> What the task asks: From the entries that follow, gather each line holding the word "just".
-*-*-
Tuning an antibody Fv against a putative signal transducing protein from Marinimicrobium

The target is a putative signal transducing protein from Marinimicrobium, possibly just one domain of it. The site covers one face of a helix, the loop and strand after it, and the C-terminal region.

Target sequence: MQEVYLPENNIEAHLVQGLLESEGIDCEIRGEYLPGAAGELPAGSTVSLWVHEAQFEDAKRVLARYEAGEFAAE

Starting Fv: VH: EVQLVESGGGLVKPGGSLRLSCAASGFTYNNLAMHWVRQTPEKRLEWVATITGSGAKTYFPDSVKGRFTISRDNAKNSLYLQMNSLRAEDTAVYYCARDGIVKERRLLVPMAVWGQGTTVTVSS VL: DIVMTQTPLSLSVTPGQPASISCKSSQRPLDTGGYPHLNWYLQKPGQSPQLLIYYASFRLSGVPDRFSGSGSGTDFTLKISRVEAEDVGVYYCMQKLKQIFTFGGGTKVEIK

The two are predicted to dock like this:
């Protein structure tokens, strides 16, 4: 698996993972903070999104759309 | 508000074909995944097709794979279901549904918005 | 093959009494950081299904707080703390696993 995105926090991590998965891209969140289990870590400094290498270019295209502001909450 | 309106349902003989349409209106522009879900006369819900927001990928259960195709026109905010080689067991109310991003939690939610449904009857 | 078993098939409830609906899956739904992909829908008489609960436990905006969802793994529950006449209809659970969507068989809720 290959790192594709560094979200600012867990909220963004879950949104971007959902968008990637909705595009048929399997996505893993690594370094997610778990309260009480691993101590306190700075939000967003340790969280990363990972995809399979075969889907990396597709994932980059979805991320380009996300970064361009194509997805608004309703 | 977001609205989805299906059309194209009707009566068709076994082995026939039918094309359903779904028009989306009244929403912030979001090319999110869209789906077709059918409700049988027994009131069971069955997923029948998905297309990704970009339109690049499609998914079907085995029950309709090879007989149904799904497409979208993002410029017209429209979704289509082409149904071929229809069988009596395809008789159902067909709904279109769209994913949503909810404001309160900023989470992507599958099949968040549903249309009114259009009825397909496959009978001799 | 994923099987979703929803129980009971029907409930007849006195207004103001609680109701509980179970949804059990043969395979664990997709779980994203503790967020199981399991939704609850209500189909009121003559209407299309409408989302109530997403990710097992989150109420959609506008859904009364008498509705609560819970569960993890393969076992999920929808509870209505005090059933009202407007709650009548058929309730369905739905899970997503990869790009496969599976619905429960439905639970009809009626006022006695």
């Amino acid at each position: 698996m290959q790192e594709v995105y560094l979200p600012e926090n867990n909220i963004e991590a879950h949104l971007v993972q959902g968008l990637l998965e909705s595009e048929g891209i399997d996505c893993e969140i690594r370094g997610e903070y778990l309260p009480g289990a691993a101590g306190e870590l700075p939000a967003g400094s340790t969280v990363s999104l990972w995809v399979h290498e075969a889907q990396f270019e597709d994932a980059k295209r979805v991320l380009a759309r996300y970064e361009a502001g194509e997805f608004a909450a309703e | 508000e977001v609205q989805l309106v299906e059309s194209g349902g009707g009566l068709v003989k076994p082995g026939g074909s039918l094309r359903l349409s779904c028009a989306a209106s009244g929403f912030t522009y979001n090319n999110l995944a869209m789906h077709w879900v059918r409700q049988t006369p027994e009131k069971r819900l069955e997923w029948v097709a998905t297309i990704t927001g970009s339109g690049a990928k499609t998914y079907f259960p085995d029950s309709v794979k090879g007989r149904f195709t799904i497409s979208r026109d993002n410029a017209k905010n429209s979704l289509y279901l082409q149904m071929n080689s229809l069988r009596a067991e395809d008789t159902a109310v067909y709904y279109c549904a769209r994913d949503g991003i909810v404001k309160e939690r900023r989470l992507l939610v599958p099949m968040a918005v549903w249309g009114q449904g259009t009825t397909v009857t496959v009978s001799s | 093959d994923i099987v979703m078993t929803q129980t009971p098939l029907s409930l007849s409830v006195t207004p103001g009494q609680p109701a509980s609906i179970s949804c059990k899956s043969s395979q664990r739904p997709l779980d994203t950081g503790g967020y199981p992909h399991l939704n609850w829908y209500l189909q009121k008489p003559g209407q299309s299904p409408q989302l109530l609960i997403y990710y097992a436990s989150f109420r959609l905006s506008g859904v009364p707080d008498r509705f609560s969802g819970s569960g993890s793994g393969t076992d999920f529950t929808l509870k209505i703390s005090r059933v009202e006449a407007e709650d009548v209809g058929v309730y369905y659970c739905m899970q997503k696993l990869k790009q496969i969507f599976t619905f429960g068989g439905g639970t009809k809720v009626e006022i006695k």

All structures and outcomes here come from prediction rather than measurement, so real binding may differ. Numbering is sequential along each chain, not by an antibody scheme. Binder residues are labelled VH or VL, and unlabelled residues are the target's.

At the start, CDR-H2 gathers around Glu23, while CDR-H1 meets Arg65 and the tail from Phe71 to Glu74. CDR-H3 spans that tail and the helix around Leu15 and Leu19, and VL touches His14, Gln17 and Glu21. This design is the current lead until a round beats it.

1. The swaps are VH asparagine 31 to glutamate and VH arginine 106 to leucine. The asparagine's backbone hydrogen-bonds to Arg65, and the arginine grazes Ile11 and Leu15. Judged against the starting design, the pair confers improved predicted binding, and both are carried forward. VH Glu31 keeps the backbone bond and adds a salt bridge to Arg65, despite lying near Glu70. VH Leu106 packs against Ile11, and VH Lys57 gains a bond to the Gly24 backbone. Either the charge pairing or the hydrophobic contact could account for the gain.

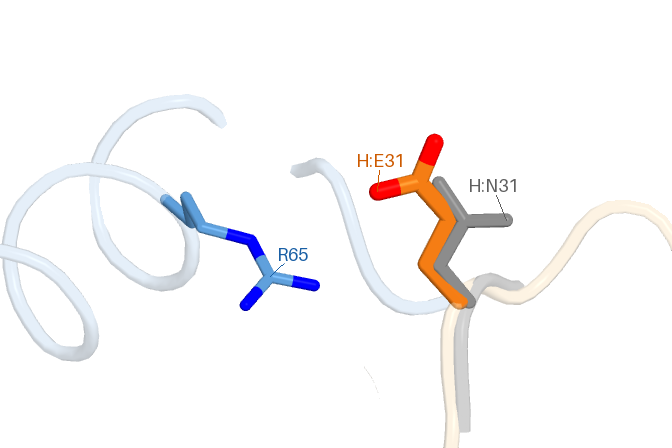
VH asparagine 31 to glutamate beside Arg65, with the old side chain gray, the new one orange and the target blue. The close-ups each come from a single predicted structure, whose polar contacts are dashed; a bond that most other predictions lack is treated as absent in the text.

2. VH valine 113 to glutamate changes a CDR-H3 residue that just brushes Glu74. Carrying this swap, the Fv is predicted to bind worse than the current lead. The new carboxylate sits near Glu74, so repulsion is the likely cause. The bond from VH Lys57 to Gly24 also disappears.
-*-*-
> Response box:
The target is a putative signal transducing protein from Marinimicrobium, possibly just one domain of it. The site covers one face of a helix, the loop and strand after it, and the C-terminal region.
2. VH valine 113 to glutamate changes a CDR-H3 residue that just brushes Glu74. Carrying this swap, the Fv is predicted to bind worse than the current lead. The new carboxylate sits near Glu74, so repulsion is the likely cause. The bond from VH Lys57 to Gly24 also disappears.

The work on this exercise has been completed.